Overview
The "Dime Novel" Arsonists theory presented cheap children’s fiction as a practical school for crime. In its strongest form, it claimed that penny dreadfuls and dime novels gave boys ready-made plots, methods, and emotional permission to commit incendiarism and other acts of defiance.
Historical basis
Penny dreadfuls in Britain and dime novels in the United States were inexpensive mass publications that circulated widely among young and working-class readers. Their stories often involved highwaymen, detectives, pirates, criminals, schoolboys, and sensational adventure.

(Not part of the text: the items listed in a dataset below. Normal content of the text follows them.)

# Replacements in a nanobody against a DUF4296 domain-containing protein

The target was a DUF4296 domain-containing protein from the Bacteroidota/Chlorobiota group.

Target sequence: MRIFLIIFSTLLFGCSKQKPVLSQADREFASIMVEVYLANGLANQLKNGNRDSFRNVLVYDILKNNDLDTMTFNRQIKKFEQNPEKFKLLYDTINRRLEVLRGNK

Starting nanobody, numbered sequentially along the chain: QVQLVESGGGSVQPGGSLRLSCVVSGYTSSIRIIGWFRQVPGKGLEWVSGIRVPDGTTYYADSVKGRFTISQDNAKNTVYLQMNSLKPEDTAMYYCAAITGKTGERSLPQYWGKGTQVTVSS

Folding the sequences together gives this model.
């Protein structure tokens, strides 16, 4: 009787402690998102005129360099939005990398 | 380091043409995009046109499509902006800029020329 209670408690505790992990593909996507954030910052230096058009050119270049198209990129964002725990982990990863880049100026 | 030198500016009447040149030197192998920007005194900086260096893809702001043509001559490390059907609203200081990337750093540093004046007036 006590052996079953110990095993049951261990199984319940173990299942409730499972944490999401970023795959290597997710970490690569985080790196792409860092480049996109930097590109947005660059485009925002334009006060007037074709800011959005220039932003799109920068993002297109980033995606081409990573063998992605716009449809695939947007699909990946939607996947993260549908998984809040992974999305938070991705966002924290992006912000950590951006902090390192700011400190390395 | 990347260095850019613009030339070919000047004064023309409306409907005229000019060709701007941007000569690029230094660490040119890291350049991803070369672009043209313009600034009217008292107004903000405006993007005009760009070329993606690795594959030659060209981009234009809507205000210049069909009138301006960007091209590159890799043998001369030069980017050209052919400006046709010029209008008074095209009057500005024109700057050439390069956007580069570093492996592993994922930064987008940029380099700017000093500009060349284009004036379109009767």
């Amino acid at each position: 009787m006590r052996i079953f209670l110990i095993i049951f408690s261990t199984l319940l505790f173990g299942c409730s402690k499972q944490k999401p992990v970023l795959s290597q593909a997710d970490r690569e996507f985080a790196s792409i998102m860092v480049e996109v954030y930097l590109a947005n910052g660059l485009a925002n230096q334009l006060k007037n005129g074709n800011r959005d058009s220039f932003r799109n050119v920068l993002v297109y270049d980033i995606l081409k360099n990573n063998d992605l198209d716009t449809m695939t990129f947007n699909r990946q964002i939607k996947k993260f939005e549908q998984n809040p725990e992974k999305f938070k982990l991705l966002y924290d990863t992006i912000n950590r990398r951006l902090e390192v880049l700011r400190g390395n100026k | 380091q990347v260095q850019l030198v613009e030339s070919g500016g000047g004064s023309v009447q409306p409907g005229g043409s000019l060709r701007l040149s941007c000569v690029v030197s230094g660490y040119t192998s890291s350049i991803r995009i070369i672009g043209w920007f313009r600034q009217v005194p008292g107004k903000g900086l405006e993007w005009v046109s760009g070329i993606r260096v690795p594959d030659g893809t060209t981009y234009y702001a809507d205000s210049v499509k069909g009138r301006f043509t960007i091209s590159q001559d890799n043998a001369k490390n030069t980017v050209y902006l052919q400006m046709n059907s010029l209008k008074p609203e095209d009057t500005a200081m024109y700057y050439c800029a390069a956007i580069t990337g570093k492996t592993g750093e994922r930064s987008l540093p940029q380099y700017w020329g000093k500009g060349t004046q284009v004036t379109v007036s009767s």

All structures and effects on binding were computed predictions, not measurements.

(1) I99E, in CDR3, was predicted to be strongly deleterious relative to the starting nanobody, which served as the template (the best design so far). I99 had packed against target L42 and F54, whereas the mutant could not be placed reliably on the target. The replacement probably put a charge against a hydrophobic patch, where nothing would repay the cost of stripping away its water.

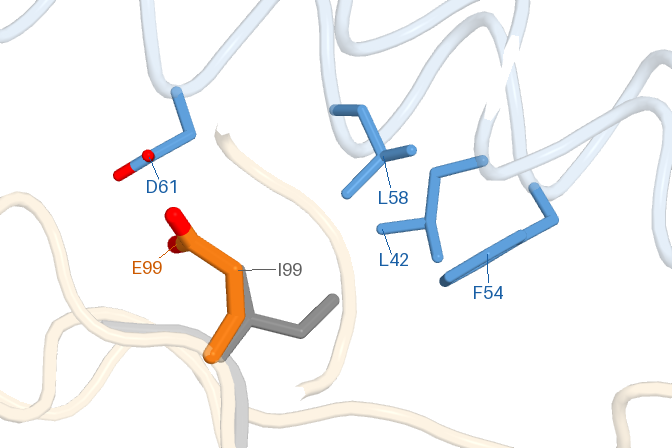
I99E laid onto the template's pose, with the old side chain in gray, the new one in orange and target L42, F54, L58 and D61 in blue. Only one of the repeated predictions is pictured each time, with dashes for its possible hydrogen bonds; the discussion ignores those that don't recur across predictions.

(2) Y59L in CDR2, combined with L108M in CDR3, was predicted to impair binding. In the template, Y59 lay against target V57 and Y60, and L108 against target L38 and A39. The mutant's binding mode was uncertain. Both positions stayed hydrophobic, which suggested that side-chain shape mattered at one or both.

Teachers, reformers, clergymen, and anti-vice campaigners often treated these publications as corrosive rather than educational. Critics argued that children lacked the maturity to separate fantasy from reality and would imitate what they read.
Core claim
Within this panic, arson was one of several feared outcomes. Cheap fiction was said to glamorize lawbreaking, mock discipline, and provide usable scenes of sabotage, revenge, and destruction. Schools, homes, and barns all appeared in the broader rhetoric of what juvenile readers might be tempted to burn, break, or flee.
Why schools were central
School authority represented one of the first institutional forms of discipline children encountered outside the home. Tales of rebellious boys, clever criminals, and runaway youths therefore seemed especially dangerous when read by children already resisting school routines. The fear was not only that boys would commit crimes, but that print would make them admire insubordination.
Evidence and assessment
The record strongly supports the existence of a panic linking cheap fiction to juvenile crime. It also shows that publishers and readers were often lower-class targets of middle-class condescension. What is much harder to establish is that penny dreadfuls systematically taught children to burn down their schools. The theory grows out of real accusations, but those accusations typically broadened from general criminal influence rather than documented chains of literary instruction and arson.
Legacy
The structure of the panic is familiar: a new mass medium reaches youth, adults worry that it bypasses supervision, and acts of violence or misbehavior are retroactively assigned to the medium. Later panics over comics, films, games, and online culture repeatedly used the same formula.